Que voulez-vous … On va continuer mais, c’est vrai, avec des risques nouveaux. Notre seule protection, c’est la prise de conscience des solidarités internationales. De nombreux pays européens se sont réjouis du résultat du référendum mais davantage sur la forme- l’Algérie s’exprimait de manière apparemment démocratique- que sur le fond - personne n’est dupe que cette charte contredit les engagements internationaux de l’Algérie. C’est à nous avec les ONG de défense des droits de l’homme de faire basculer le rapport de force en faveur du droit.

Le récent projet de convention sur les disparitions forcées adopté par le groupe de travail de la Commission des droits de l’Homme de l’ONU pourrait-il devenir un levier dans cette perspective ?

C’est une avancée très importante du droit international mais le temps qu’elle soit ratifiée par les Etats, de l’eau aura coulé sous les ponts : c’est donc plutôt un outil de droit pour l’avenir de sorte que les Etats ne pratiquent plus les disparitions forcées en toute impunité. Néanmoins, il ne faut pas minimiser sa portée juridique dès aujourd’hui.

Dans la charte il est fait mention des agents de l’Etat qui ont commis des actes répréhensibles et qui ont été de ce fait condamnés : est-ce bien vraisemblable quand on sait que les centaines de plaintes que vous avez déposées auprès des Tribunaux algériens ont toutes abouti à un non lieu ?

La réponse est dans la question !

Une quarantaine de groupes de l’ACAT vous soutient. Que leur conseilleriez-vous pour mieux orienter leurs actions ?

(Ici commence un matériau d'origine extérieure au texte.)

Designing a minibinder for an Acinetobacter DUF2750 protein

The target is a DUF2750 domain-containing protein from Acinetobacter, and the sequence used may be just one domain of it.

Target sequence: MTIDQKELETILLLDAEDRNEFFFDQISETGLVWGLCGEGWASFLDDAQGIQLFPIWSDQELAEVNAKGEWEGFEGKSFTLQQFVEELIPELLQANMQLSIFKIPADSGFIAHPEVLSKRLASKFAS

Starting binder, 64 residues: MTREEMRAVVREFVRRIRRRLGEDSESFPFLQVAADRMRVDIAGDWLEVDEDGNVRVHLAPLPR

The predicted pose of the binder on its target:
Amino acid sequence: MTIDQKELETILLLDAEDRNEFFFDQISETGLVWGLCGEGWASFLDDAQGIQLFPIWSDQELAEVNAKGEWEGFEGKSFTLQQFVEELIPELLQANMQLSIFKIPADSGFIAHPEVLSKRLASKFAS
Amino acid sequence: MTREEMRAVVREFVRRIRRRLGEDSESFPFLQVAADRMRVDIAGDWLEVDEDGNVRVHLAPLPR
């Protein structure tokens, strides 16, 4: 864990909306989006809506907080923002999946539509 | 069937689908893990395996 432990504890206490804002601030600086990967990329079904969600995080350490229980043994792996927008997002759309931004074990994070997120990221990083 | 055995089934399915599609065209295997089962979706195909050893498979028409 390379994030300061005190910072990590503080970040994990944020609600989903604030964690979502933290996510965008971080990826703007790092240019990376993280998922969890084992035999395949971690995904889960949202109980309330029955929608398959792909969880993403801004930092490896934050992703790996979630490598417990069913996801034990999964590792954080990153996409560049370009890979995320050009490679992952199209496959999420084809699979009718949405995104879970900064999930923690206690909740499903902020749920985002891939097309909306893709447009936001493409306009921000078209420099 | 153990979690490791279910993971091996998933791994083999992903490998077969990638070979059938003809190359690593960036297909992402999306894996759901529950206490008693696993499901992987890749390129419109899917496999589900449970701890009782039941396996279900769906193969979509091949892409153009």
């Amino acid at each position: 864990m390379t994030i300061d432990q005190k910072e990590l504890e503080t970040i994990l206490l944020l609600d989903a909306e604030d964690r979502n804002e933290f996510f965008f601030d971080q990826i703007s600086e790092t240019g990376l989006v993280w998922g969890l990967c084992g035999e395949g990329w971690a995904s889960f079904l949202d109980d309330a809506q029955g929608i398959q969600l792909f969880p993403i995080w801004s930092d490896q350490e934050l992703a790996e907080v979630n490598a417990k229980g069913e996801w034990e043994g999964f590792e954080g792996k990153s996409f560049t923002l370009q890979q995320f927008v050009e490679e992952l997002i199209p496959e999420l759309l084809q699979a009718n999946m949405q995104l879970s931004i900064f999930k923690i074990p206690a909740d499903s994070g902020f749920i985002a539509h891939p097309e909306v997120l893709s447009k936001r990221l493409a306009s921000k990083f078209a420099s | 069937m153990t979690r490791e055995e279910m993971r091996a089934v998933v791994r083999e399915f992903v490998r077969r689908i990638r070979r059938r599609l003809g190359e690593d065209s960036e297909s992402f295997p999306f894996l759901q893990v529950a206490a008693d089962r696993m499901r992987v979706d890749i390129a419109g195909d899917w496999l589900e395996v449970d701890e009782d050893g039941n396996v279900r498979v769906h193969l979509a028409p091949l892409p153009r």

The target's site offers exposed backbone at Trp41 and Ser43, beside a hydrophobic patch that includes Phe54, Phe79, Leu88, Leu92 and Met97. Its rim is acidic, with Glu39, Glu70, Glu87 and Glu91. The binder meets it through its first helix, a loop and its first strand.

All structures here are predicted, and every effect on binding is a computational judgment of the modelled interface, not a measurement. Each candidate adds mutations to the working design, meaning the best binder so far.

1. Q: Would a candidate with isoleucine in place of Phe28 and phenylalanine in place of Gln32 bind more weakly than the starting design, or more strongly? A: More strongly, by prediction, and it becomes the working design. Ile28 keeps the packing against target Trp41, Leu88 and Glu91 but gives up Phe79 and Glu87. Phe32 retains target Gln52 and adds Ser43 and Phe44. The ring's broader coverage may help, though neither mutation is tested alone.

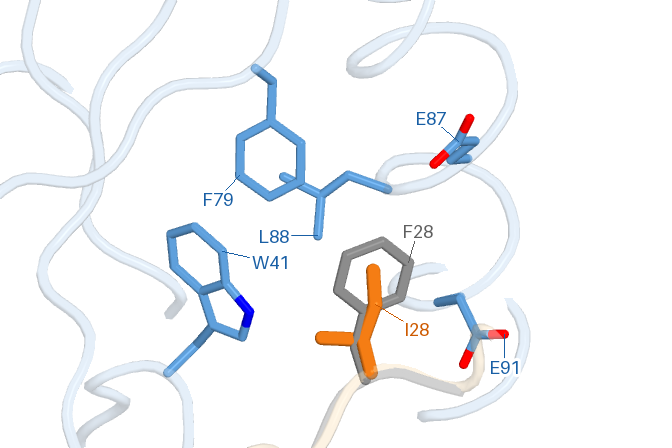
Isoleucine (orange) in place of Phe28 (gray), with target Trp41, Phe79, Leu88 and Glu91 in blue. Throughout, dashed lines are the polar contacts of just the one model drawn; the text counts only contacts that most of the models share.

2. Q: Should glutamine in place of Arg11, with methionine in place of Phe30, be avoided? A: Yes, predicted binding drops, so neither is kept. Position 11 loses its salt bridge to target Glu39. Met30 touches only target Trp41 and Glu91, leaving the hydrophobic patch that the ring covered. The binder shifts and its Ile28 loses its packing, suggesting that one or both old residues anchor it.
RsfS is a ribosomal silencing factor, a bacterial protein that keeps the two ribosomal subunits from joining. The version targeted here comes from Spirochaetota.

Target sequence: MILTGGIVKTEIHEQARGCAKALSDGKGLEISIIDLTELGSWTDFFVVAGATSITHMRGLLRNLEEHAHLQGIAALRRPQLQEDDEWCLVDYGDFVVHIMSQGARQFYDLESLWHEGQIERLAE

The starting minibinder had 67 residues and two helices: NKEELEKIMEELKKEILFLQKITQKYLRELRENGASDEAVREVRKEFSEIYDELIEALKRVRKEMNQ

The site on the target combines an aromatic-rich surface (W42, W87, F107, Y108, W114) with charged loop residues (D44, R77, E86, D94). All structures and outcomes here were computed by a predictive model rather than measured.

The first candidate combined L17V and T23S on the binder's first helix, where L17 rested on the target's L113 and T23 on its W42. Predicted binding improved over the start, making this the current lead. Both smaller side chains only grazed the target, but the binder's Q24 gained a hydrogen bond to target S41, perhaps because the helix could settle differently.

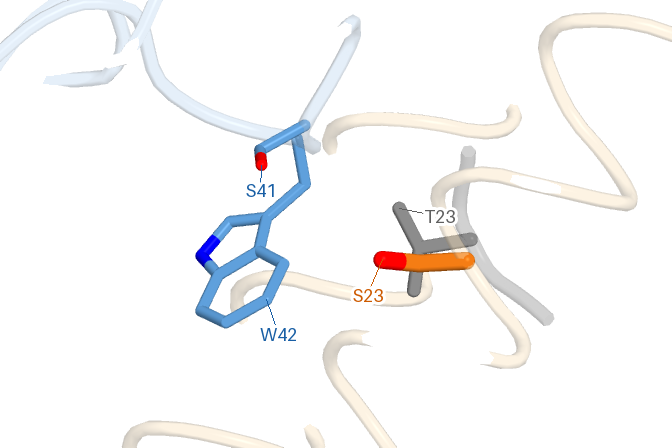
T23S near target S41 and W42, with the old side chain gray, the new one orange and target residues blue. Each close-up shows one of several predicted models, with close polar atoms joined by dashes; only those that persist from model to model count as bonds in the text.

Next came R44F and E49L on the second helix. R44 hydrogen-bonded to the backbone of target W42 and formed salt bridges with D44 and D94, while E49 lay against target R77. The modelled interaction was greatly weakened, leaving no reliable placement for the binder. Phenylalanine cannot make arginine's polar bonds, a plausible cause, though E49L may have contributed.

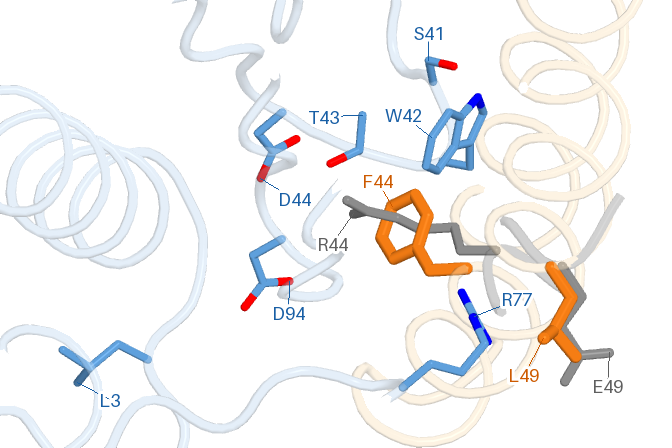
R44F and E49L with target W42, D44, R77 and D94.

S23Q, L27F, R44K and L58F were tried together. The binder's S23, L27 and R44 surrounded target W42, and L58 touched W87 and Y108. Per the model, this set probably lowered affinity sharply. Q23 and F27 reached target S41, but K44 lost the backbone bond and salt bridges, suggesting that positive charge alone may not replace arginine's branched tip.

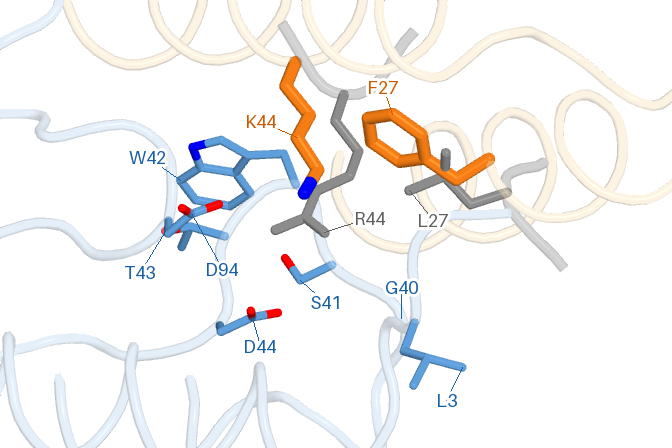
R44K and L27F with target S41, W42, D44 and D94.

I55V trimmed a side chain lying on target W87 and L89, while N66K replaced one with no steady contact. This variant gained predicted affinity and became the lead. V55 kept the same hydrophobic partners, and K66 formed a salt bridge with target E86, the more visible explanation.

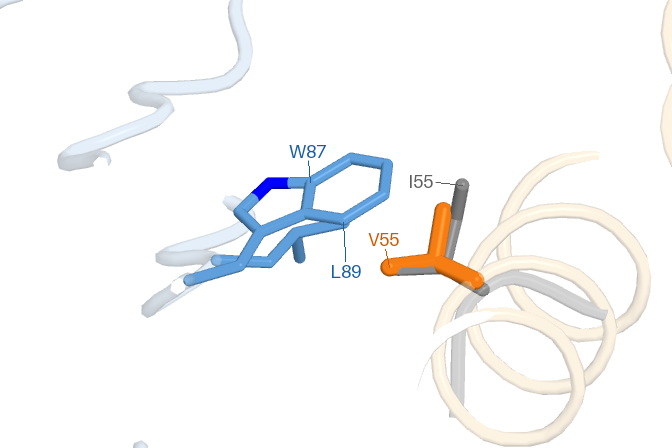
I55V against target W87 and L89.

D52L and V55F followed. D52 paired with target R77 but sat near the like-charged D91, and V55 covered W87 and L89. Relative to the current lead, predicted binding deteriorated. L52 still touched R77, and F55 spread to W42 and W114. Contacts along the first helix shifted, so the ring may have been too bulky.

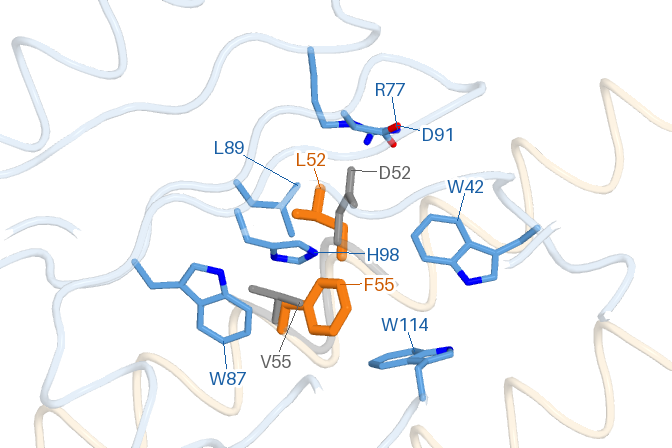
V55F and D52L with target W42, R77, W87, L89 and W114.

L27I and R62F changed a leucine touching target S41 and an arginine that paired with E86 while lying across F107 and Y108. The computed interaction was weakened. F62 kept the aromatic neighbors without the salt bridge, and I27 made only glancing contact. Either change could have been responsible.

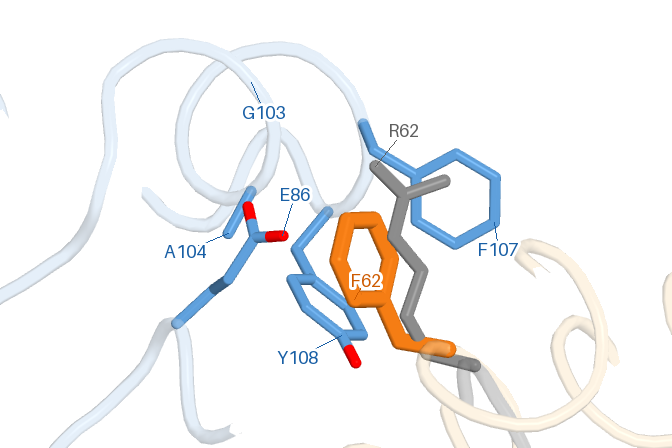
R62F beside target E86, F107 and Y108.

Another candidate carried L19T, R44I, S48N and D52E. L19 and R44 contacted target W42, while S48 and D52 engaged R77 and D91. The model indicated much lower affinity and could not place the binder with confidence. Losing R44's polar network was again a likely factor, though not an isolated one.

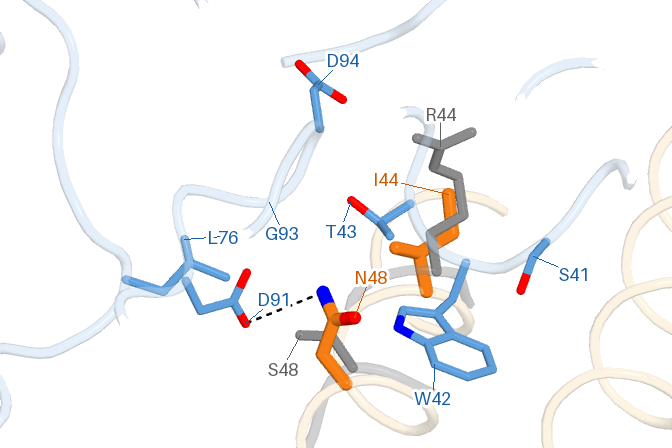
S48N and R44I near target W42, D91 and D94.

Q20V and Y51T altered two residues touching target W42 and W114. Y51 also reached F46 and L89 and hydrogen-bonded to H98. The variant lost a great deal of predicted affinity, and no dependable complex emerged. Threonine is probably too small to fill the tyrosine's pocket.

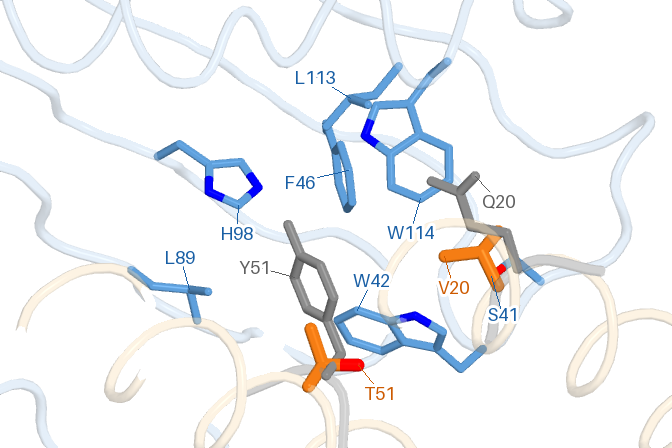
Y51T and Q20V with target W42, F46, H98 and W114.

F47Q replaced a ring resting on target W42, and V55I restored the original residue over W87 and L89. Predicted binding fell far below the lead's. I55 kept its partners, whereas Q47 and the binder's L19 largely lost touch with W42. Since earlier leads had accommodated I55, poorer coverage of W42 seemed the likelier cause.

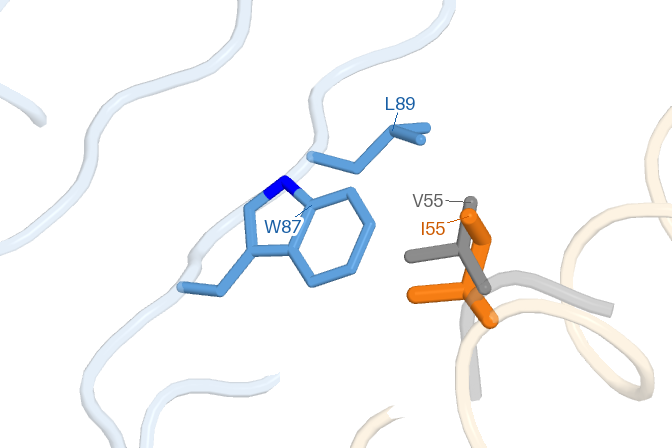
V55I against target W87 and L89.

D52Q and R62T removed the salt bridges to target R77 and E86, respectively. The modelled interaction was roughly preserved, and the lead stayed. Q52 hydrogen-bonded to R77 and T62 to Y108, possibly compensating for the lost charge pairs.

Persévérer envers et contre tout : nous, les mères, les épouses, les sœurs des disparu(e)s, nous n’abandonnerons jamais, jamais ! Même s’ils nous persécutent- ce qu’ils ne manquent pas de faire- nous finirons par savoir et obtenir justice.
Il ne faut pas cesser d’écrire aux Autorités algériennes et françaises, aux membres des amitiés parlementaires franco-algériennes, à ceux de la délégation Maghreb du parlement européen…
L’ACAT au niveau national devrait demander au groupe de travail sur les disparitions forcées de la Commission des Droits de l’Homme de l’ONU d’effectuer une mission d’enquête en Algérie, comme son mandat le lui impose.
Et puis, voir le sourire des familles de Disparu(e)s quand elle ont reçu les cartes de l’ACAT, c’est très émouvant.